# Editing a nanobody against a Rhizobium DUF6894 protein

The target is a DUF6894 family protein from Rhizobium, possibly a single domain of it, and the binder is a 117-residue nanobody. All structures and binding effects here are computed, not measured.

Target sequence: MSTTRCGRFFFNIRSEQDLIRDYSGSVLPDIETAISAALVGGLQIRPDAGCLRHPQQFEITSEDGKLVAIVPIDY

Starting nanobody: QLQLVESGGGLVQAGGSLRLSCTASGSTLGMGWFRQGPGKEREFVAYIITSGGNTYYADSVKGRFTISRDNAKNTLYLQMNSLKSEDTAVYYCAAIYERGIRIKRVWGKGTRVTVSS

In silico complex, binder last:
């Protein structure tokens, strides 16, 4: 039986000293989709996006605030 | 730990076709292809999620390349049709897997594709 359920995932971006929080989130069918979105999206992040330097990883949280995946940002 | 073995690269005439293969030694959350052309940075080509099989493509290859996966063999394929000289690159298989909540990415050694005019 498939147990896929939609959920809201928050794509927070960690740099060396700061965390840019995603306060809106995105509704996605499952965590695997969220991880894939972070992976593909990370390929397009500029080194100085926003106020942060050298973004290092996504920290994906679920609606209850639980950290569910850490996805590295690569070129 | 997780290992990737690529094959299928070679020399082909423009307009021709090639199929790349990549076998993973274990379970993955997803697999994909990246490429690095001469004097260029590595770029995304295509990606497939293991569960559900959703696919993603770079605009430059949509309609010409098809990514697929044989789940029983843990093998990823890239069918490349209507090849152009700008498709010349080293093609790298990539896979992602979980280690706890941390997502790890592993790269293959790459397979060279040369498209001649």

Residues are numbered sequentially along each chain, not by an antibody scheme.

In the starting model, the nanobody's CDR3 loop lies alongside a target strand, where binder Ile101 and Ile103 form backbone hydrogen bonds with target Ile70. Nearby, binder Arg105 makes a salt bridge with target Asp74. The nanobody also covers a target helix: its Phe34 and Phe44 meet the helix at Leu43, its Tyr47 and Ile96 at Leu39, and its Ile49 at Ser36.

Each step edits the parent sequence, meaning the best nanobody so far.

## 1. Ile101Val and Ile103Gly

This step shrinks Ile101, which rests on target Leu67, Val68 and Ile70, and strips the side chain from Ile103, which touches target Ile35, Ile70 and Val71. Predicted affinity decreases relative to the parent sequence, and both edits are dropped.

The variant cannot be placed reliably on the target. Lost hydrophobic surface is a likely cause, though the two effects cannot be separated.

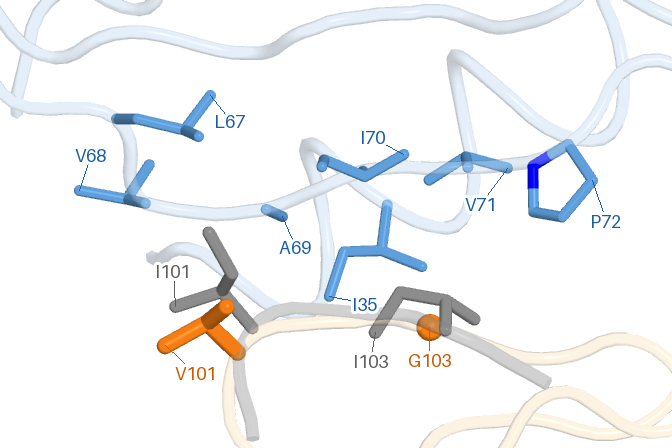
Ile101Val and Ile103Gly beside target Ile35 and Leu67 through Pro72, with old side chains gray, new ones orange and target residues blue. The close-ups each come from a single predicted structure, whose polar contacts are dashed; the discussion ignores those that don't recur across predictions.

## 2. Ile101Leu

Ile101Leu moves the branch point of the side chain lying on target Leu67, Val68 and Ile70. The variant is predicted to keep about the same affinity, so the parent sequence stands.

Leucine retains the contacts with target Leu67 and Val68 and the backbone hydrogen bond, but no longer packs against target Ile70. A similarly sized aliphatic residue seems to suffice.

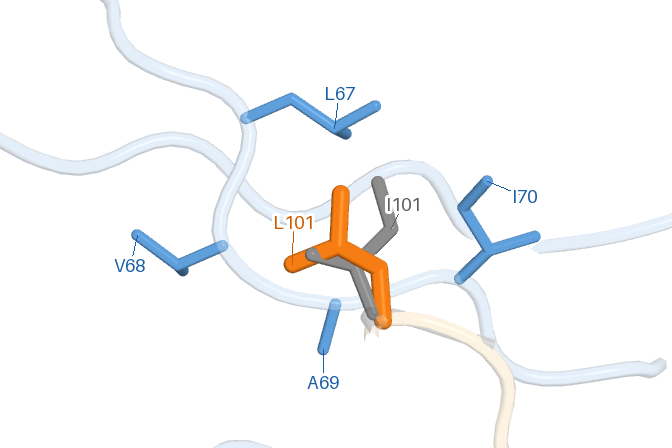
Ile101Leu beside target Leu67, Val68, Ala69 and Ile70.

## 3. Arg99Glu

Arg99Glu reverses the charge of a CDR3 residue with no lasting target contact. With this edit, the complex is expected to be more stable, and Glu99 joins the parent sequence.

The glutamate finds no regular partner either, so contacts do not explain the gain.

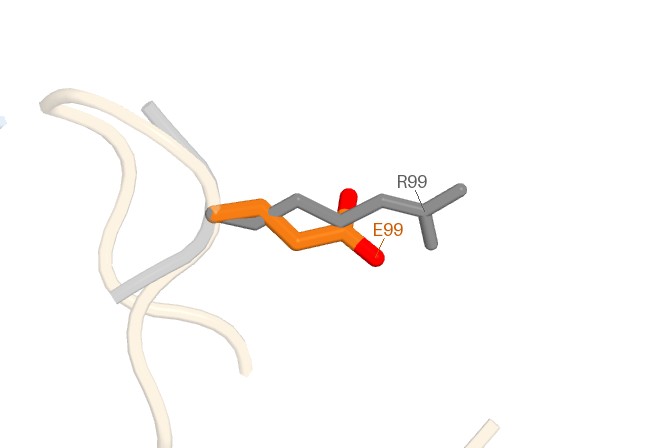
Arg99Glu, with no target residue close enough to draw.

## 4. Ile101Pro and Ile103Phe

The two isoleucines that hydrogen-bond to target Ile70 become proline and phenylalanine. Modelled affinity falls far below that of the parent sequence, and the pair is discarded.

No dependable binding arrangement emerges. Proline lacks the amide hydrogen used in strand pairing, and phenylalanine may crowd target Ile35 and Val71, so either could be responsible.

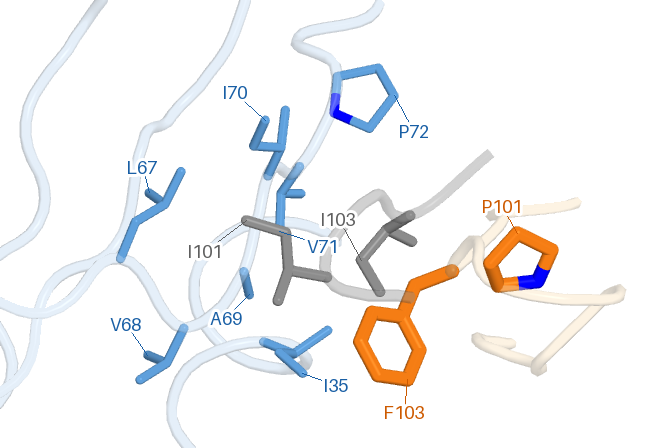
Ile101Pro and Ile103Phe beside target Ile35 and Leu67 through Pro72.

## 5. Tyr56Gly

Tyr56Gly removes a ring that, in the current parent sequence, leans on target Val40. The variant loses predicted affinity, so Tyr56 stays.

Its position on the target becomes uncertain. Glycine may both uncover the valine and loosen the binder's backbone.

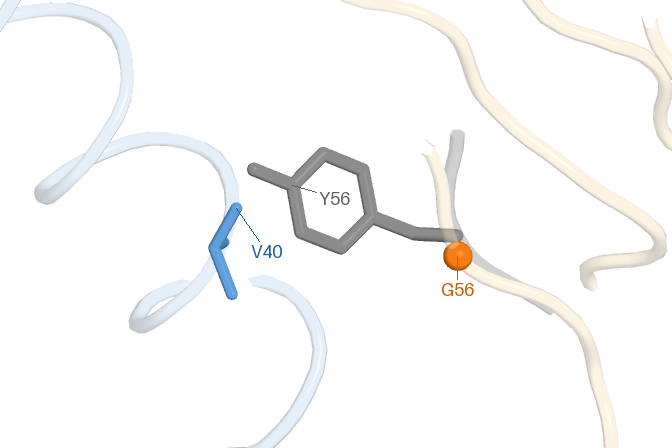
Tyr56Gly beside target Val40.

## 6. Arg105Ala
· · · ·
## Aim of the exercise
The copy should hold exactly the lines above from the one with "## 2. Ile101Leu" through the one with "## 4. Ile101Pro and Ile103Phe", both ends counted, and no pictures at all.

## Answer for this exercise
## 2. Ile101Leu

Ile101Leu moves the branch point of the side chain lying on target Leu67, Val68 and Ile70. The variant is predicted to keep about the same affinity, so the parent sequence stands.

Leucine retains the contacts with target Leu67 and Val68 and the backbone hydrogen bond, but no longer packs against target Ile70. A similarly sized aliphatic residue seems to suffice.

Ile101Leu beside target Leu67, Val68, Ala69 and Ile70.

## 3. Arg99Glu

Arg99Glu reverses the charge of a CDR3 residue with no lasting target contact. With this edit, the complex is expected to be more stable, and Glu99 joins the parent sequence.

The glutamate finds no regular partner either, so contacts do not explain the gain.

Arg99Glu, with no target residue close enough to draw.

## 4. Ile101Pro and Ile103Phe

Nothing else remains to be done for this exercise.